--- RECORDS PROVIDED Enclosed Below ---
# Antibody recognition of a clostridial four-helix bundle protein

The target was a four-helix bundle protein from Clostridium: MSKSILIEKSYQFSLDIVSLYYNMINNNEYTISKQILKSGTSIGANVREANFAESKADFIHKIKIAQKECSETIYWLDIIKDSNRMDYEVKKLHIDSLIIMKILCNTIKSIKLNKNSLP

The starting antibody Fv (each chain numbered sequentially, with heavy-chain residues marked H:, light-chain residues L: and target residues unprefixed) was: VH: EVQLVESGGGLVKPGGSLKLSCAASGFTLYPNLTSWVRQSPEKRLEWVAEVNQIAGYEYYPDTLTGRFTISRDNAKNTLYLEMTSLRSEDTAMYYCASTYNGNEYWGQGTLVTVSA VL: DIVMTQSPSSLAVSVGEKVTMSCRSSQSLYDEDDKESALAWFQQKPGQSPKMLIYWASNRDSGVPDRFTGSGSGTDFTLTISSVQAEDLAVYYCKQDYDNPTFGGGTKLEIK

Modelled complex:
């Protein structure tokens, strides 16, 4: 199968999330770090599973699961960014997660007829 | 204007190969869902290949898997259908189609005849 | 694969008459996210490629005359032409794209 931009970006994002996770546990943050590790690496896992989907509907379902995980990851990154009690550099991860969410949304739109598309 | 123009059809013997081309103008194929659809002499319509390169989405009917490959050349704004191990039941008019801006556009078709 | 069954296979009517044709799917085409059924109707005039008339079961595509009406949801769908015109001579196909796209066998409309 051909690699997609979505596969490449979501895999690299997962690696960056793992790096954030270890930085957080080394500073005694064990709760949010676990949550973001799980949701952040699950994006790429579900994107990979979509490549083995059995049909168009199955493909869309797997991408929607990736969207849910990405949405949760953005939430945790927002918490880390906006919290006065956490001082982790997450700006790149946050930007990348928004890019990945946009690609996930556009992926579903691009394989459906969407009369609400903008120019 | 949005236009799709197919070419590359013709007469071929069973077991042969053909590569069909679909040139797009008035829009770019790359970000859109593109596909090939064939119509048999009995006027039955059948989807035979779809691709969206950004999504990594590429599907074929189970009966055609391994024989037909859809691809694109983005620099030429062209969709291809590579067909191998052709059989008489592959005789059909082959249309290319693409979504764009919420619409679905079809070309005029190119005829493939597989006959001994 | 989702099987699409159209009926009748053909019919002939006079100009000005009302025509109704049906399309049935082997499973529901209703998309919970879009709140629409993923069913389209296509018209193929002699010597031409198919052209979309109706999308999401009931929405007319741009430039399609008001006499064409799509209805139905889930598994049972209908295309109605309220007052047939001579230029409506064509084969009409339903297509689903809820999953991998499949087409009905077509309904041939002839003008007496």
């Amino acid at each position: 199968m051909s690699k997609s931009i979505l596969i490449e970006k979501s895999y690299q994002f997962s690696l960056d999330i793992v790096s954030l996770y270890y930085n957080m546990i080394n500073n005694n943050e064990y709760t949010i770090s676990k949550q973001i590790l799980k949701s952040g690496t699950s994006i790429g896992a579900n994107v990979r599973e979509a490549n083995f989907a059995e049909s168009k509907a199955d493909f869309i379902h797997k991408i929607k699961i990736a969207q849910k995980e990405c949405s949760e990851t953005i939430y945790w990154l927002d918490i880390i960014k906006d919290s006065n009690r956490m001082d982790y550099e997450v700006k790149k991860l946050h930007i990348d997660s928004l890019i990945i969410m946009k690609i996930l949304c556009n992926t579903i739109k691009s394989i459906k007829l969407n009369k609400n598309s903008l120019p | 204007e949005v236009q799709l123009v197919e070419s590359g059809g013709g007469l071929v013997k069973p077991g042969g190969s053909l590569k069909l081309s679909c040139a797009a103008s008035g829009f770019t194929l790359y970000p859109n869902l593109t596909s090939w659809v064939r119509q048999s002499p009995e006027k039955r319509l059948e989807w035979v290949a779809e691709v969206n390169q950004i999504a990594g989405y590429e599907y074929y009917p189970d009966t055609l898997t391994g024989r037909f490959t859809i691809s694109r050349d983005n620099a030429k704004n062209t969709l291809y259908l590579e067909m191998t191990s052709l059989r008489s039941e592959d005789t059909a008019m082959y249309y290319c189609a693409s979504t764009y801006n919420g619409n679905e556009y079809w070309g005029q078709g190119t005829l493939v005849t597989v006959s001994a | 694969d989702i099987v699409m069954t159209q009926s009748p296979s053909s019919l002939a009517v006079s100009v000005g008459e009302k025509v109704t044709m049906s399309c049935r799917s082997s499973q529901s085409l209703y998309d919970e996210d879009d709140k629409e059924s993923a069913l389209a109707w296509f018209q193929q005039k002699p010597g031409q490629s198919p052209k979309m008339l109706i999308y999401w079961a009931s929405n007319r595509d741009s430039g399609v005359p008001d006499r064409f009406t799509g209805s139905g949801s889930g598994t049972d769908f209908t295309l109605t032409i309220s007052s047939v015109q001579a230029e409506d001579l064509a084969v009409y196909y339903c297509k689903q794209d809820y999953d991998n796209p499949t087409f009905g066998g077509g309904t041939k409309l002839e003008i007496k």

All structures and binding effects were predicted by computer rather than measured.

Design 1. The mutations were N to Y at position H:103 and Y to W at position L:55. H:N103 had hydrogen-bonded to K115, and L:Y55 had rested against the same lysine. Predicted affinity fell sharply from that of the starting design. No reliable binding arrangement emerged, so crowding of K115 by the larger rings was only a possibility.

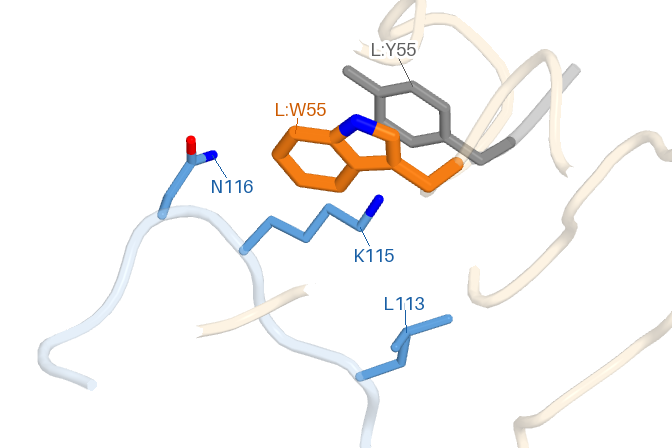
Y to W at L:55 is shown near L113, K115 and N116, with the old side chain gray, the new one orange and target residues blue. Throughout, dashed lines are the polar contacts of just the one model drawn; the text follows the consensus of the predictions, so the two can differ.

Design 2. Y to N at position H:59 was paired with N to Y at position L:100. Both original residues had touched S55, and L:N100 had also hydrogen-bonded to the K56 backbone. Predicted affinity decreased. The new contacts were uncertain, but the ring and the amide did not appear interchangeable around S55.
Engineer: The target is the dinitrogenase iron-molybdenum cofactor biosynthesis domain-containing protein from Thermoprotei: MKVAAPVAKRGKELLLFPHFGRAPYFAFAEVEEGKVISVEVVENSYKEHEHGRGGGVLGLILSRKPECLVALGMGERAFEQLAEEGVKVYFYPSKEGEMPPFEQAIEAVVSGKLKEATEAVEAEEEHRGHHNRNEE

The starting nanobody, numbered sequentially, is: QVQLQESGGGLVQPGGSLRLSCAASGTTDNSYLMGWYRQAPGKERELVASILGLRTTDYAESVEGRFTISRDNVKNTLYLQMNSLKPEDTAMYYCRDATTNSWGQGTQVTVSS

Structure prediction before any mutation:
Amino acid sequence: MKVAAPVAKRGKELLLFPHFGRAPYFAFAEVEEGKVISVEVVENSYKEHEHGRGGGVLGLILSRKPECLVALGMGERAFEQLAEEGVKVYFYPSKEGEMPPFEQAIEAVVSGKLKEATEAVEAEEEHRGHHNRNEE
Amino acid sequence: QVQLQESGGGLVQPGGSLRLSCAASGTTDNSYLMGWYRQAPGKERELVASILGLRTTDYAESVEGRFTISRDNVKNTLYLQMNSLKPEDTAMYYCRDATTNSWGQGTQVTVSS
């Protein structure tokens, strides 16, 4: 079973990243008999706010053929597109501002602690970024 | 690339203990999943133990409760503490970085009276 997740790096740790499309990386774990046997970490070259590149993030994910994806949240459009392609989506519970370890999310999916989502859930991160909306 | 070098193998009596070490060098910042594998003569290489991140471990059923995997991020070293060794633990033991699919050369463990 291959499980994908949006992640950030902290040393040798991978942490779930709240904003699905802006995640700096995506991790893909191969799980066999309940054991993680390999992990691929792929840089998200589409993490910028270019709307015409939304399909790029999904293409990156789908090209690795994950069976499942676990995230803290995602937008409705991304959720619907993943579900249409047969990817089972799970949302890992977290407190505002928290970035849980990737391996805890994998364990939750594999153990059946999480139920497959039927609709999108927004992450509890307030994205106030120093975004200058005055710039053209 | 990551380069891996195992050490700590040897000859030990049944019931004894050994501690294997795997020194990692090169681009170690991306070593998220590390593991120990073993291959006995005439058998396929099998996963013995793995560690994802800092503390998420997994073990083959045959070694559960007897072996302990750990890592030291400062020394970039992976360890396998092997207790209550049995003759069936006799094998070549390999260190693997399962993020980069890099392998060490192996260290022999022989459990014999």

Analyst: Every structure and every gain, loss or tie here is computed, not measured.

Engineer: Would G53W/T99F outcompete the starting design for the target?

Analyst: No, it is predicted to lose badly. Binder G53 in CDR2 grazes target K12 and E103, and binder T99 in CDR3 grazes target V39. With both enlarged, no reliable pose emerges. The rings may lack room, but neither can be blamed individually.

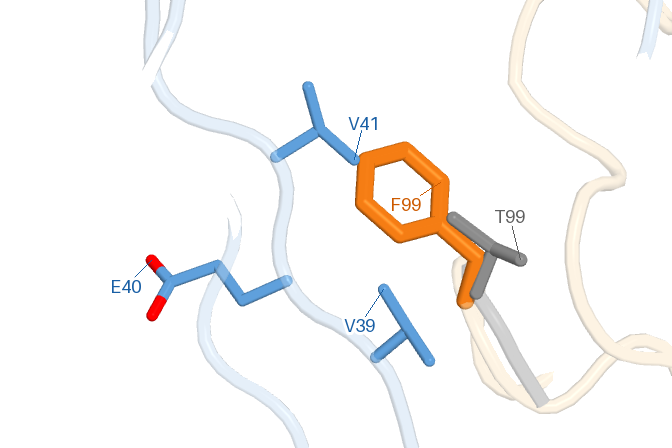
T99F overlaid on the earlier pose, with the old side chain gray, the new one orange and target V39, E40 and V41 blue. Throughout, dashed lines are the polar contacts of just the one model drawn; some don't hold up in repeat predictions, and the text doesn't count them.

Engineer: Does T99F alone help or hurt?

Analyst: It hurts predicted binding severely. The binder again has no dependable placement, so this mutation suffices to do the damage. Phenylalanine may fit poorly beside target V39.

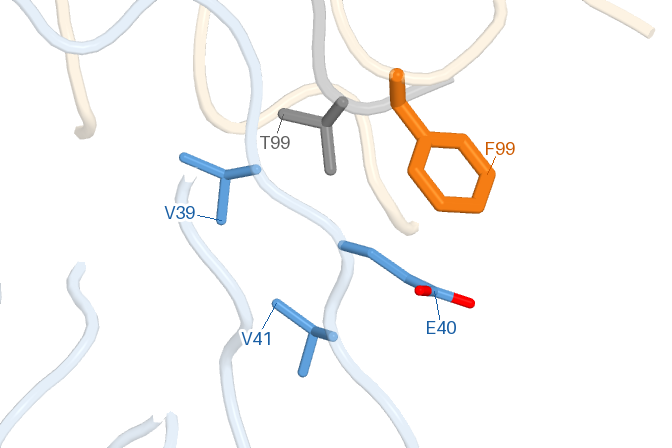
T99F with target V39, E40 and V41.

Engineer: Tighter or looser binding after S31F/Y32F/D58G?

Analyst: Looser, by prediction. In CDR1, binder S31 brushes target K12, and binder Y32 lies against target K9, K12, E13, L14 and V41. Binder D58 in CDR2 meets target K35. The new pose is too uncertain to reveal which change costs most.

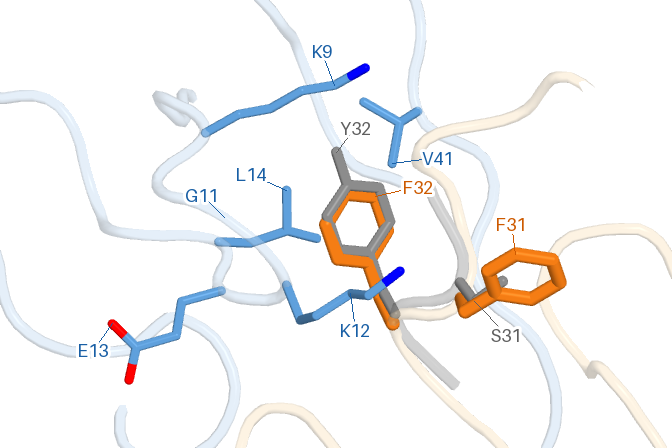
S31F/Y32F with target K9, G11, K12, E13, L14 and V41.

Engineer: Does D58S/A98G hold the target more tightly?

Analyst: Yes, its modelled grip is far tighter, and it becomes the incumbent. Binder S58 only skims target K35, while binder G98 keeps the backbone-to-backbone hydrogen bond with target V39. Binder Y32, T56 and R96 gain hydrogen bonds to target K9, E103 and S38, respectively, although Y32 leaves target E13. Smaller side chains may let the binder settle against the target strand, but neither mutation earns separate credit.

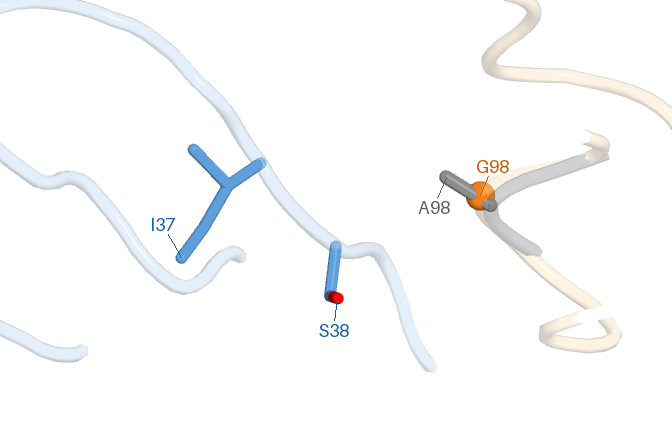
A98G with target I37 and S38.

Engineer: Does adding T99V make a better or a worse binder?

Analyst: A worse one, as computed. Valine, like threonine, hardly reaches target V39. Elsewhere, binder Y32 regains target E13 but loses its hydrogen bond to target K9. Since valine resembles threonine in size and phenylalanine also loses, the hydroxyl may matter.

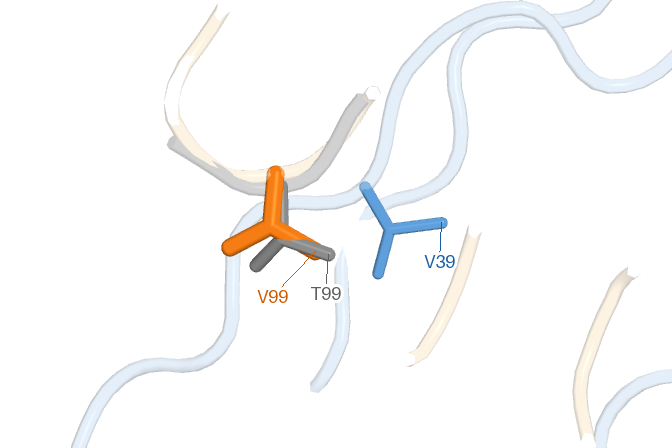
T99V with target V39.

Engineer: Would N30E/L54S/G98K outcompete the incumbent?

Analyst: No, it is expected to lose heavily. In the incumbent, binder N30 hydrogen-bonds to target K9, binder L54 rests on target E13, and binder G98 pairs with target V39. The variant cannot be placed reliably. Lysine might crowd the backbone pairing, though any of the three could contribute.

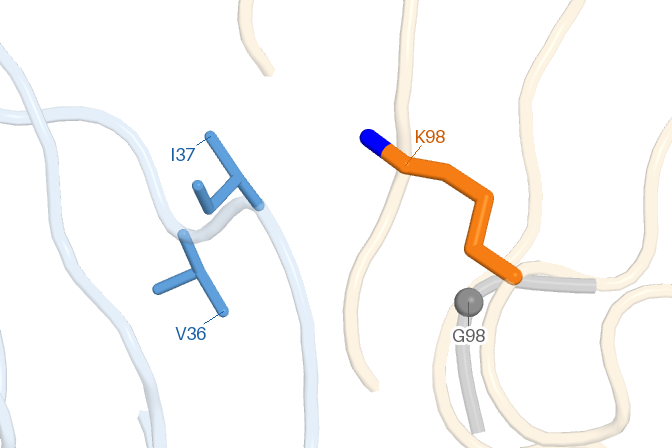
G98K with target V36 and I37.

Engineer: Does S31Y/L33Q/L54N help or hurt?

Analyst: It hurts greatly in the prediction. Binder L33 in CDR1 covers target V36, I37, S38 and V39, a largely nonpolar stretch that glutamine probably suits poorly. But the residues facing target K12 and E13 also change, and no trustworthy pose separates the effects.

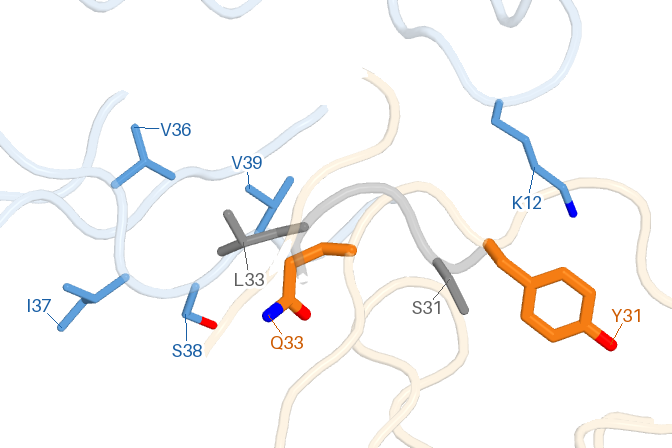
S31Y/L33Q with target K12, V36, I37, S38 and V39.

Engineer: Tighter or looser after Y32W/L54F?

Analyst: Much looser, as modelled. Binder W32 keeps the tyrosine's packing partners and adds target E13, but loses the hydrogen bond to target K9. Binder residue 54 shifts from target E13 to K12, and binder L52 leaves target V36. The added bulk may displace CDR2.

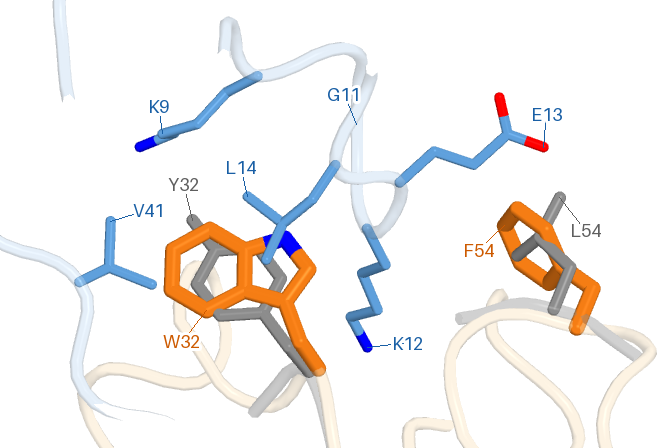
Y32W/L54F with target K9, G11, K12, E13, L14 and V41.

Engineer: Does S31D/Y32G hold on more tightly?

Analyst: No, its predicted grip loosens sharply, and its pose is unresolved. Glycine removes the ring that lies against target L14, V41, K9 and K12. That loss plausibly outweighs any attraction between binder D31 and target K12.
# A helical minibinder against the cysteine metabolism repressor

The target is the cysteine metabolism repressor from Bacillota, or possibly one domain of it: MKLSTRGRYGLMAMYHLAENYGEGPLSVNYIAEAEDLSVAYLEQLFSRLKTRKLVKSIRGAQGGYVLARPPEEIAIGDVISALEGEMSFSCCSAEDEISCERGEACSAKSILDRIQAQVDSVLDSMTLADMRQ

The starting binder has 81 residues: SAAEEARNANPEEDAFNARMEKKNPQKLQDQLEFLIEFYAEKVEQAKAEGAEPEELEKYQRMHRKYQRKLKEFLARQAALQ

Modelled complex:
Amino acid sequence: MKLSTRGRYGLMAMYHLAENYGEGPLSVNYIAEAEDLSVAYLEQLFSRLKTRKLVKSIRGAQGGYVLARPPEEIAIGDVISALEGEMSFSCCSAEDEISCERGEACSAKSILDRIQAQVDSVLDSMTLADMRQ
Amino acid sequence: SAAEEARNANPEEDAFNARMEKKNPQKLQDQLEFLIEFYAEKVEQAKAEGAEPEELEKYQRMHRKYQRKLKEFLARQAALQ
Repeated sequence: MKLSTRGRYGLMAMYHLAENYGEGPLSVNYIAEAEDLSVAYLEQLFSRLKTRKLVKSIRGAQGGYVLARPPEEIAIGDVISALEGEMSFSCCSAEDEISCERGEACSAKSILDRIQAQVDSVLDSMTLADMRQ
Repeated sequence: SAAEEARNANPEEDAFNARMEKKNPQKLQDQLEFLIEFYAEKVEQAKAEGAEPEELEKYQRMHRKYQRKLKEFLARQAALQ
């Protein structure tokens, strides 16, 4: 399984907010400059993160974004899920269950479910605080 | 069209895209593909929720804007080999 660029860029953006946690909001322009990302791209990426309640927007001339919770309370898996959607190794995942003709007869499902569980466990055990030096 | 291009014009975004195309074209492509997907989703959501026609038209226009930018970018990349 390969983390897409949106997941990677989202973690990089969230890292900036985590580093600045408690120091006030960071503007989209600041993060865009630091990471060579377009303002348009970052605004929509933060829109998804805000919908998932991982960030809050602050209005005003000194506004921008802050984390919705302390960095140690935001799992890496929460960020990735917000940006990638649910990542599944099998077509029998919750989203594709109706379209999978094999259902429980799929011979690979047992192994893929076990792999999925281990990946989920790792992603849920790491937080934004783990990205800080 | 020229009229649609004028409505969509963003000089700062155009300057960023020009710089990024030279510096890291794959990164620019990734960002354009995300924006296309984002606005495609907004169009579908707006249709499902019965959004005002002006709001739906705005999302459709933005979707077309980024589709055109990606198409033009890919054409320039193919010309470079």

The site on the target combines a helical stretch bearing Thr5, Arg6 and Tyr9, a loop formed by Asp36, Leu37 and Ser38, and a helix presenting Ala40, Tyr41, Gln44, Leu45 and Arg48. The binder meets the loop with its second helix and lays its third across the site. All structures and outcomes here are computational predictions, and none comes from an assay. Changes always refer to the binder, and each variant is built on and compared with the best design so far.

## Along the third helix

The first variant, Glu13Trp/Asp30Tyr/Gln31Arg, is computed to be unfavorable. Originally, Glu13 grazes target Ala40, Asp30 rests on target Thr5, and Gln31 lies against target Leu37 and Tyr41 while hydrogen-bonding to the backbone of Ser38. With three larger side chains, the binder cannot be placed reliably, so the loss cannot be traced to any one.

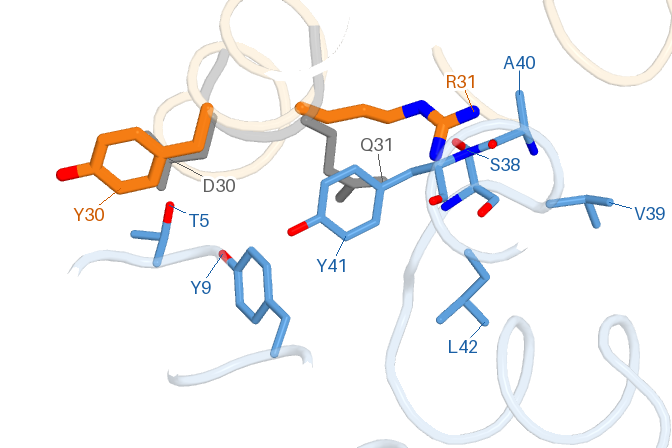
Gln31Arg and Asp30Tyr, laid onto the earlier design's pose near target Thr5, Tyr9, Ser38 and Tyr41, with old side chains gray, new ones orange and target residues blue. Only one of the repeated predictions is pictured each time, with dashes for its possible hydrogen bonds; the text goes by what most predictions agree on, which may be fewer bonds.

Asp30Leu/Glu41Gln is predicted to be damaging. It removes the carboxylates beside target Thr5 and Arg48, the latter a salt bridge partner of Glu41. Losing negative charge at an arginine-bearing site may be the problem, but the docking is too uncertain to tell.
--- End of Enclosed RECORDS PROVIDED ---
** TASK DETAILS **
Which of the lines above carry the string "Would"? Copy every one.

** WRITTEN REPLY **
Engineer: Would G53W/T99F outcompete the starting design for the target?
Engineer: Would N30E/L54S/G98K outcompete the incumbent?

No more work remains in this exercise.